▸ **ASSIGNMENT**:
An exact, complete copy of the entries below is required, minus any pictures.

[Saved data entries]
━━━━

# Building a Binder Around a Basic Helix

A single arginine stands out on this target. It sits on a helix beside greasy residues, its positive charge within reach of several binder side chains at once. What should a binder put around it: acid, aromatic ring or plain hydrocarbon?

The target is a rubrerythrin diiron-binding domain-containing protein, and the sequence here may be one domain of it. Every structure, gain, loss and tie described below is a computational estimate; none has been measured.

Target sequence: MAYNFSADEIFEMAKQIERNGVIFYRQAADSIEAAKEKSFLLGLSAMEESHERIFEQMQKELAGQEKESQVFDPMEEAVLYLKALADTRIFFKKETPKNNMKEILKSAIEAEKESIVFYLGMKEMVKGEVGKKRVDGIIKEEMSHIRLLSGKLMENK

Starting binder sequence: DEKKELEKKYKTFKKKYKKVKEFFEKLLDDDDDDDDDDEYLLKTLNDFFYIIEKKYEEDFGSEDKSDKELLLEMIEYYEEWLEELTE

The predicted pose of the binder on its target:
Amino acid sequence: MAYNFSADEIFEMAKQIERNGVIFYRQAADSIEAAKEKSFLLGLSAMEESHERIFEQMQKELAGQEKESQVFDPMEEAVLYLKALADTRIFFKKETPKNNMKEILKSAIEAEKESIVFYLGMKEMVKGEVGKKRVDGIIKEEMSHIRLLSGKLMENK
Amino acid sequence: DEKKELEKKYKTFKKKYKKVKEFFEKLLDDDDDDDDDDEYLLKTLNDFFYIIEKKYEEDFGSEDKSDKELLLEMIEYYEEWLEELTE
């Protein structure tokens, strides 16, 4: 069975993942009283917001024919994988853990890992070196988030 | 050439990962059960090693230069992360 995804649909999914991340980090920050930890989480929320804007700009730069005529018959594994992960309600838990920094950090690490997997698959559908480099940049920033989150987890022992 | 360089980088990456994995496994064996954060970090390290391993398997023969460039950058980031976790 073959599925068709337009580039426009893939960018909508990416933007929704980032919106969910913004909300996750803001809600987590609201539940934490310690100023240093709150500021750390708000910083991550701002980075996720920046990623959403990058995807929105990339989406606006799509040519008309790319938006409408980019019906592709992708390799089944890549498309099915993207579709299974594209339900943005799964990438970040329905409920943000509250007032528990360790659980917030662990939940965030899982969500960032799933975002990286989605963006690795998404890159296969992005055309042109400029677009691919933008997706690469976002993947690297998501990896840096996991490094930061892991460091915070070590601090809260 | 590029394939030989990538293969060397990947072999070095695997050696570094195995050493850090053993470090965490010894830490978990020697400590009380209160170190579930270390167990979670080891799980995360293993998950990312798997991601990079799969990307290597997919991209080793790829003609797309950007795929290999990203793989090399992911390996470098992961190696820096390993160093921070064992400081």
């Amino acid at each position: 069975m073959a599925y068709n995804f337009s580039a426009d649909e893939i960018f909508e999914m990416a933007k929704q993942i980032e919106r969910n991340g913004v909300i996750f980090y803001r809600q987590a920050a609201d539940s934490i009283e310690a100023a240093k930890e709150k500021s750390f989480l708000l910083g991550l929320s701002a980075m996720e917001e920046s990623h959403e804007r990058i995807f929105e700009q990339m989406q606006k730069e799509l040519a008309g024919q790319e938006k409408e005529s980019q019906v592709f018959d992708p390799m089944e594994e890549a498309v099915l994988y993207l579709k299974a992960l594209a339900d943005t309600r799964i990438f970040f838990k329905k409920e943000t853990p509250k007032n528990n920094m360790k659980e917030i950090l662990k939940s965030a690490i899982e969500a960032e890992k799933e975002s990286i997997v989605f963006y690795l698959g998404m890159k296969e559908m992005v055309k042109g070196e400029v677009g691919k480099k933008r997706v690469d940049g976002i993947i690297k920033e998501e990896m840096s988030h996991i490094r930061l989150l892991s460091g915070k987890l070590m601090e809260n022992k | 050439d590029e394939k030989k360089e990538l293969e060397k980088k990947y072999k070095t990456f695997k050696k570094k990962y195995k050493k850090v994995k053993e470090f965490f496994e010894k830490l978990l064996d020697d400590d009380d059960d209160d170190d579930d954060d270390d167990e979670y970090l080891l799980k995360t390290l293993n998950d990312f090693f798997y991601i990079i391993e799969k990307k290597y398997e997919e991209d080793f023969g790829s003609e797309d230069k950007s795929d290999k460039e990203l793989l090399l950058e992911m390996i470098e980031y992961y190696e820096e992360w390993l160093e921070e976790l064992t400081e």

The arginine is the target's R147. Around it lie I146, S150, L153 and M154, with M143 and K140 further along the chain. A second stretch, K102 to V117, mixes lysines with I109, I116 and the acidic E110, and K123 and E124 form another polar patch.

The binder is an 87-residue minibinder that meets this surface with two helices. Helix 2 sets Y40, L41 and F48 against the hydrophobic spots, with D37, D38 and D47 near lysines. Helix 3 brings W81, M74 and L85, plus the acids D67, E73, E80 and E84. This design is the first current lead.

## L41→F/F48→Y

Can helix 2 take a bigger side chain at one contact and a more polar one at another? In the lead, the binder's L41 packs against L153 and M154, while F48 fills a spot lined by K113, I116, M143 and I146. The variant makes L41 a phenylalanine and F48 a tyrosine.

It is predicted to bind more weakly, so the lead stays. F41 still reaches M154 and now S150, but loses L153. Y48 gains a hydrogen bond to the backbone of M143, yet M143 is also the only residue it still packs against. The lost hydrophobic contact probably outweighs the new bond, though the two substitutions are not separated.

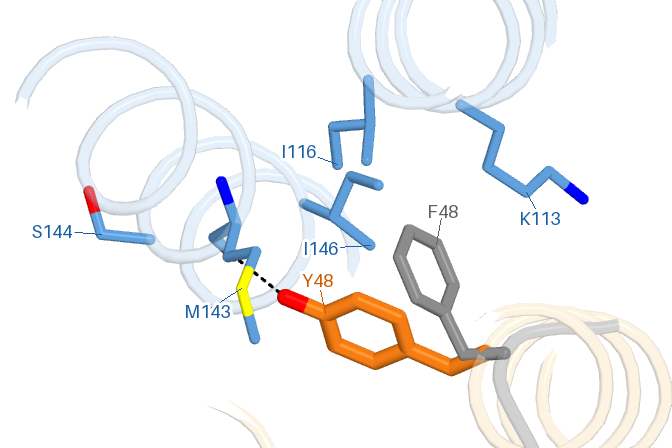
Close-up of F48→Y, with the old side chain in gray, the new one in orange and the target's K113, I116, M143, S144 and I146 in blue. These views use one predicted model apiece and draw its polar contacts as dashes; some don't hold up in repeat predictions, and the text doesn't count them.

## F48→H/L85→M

━━━━

▸ **TASK ANSWER**:
# Building a Binder Around a Basic Helix

A single arginine stands out on this target. It sits on a helix beside greasy residues, its positive charge within reach of several binder side chains at once. What should a binder put around it: acid, aromatic ring or plain hydrocarbon?

The target is a rubrerythrin diiron-binding domain-containing protein, and the sequence here may be one domain of it. Every structure, gain, loss and tie described below is a computational estimate; none has been measured.

Target sequence: MAYNFSADEIFEMAKQIERNGVIFYRQAADSIEAAKEKSFLLGLSAMEESHERIFEQMQKELAGQEKESQVFDPMEEAVLYLKALADTRIFFKKETPKNNMKEILKSAIEAEKESIVFYLGMKEMVKGEVGKKRVDGIIKEEMSHIRLLSGKLMENK

Starting binder sequence: DEKKELEKKYKTFKKKYKKVKEFFEKLLDDDDDDDDDDEYLLKTLNDFFYIIEKKYEEDFGSEDKSDKELLLEMIEYYEEWLEELTE

The predicted pose of the binder on its target:
Amino acid sequence: MAYNFSADEIFEMAKQIERNGVIFYRQAADSIEAAKEKSFLLGLSAMEESHERIFEQMQKELAGQEKESQVFDPMEEAVLYLKALADTRIFFKKETPKNNMKEILKSAIEAEKESIVFYLGMKEMVKGEVGKKRVDGIIKEEMSHIRLLSGKLMENK
Amino acid sequence: DEKKELEKKYKTFKKKYKKVKEFFEKLLDDDDDDDDDDEYLLKTLNDFFYIIEKKYEEDFGSEDKSDKELLLEMIEYYEEWLEELTE
């Protein structure tokens, strides 16, 4: 069975993942009283917001024919994988853990890992070196988030 | 050439990962059960090693230069992360 995804649909999914991340980090920050930890989480929320804007700009730069005529018959594994992960309600838990920094950090690490997997698959559908480099940049920033989150987890022992 | 360089980088990456994995496994064996954060970090390290391993398997023969460039950058980031976790 073959599925068709337009580039426009893939960018909508990416933007929704980032919106969910913004909300996750803001809600987590609201539940934490310690100023240093709150500021750390708000910083991550701002980075996720920046990623959403990058995807929105990339989406606006799509040519008309790319938006409408980019019906592709992708390799089944890549498309099915993207579709299974594209339900943005799964990438970040329905409920943000509250007032528990360790659980917030662990939940965030899982969500960032799933975002990286989605963006690795998404890159296969992005055309042109400029677009691919933008997706690469976002993947690297998501990896840096996991490094930061892991460091915070070590601090809260 | 590029394939030989990538293969060397990947072999070095695997050696570094195995050493850090053993470090965490010894830490978990020697400590009380209160170190579930270390167990979670080891799980995360293993998950990312798997991601990079799969990307290597997919991209080793790829003609797309950007795929290999990203793989090399992911390996470098992961190696820096390993160093921070064992400081």
């Amino acid at each position: 069975m073959a599925y068709n995804f337009s580039a426009d649909e893939i960018f909508e999914m990416a933007k929704q993942i980032e919106r969910n991340g913004v909300i996750f980090y803001r809600q987590a920050a609201d539940s934490i009283e310690a100023a240093k930890e709150k500021s750390f989480l708000l910083g991550l929320s701002a980075m996720e917001e920046s990623h959403e804007r990058i995807f929105e700009q990339m989406q606006k730069e799509l040519a008309g024919q790319e938006k409408e005529s980019q019906v592709f018959d992708p390799m089944e594994e890549a498309v099915l994988y993207l579709k299974a992960l594209a339900d943005t309600r799964i990438f970040f838990k329905k409920e943000t853990p509250k007032n528990n920094m360790k659980e917030i950090l662990k939940s965030a690490i899982e969500a960032e890992k799933e975002s990286i997997v989605f963006y690795l698959g998404m890159k296969e559908m992005v055309k042109g070196e400029v677009g691919k480099k933008r997706v690469d940049g976002i993947i690297k920033e998501e990896m840096s988030h996991i490094r930061l989150l892991s460091g915070k987890l070590m601090e809260n022992k | 050439d590029e394939k030989k360089e990538l293969e060397k980088k990947y072999k070095t990456f695997k050696k570094k990962y195995k050493k850090v994995k053993e470090f965490f496994e010894k830490l978990l064996d020697d400590d009380d059960d209160d170190d579930d954060d270390d167990e979670y970090l080891l799980k995360t390290l293993n998950d990312f090693f798997y991601i990079i391993e799969k990307k290597y398997e997919e991209d080793f023969g790829s003609e797309d230069k950007s795929d290999k460039e990203l793989l090399l950058e992911m390996i470098e980031y992961y190696e820096e992360w390993l160093e921070e976790l064992t400081e």

The arginine is the target's R147. Around it lie I146, S150, L153 and M154, with M143 and K140 further along the chain. A second stretch, K102 to V117, mixes lysines with I109, I116 and the acidic E110, and K123 and E124 form another polar patch.

The binder is an 87-residue minibinder that meets this surface with two helices. Helix 2 sets Y40, L41 and F48 against the hydrophobic spots, with D37, D38 and D47 near lysines. Helix 3 brings W81, M74 and L85, plus the acids D67, E73, E80 and E84. This design is the first current lead.

## L41→F/F48→Y

Can helix 2 take a bigger side chain at one contact and a more polar one at another? In the lead, the binder's L41 packs against L153 and M154, while F48 fills a spot lined by K113, I116, M143 and I146. The variant makes L41 a phenylalanine and F48 a tyrosine.

It is predicted to bind more weakly, so the lead stays. F41 still reaches M154 and now S150, but loses L153. Y48 gains a hydrogen bond to the backbone of M143, yet M143 is also the only residue it still packs against. The lost hydrophobic contact probably outweighs the new bond, though the two substitutions are not separated.

Close-up of F48→Y, with the old side chain in gray, the new one in orange and the target's K113, I116, M143, S144 and I146 in blue. These views use one predicted model apiece and draw its polar contacts as dashes; some don't hold up in repeat predictions, and the text doesn't count them.

## F48→H/L85→M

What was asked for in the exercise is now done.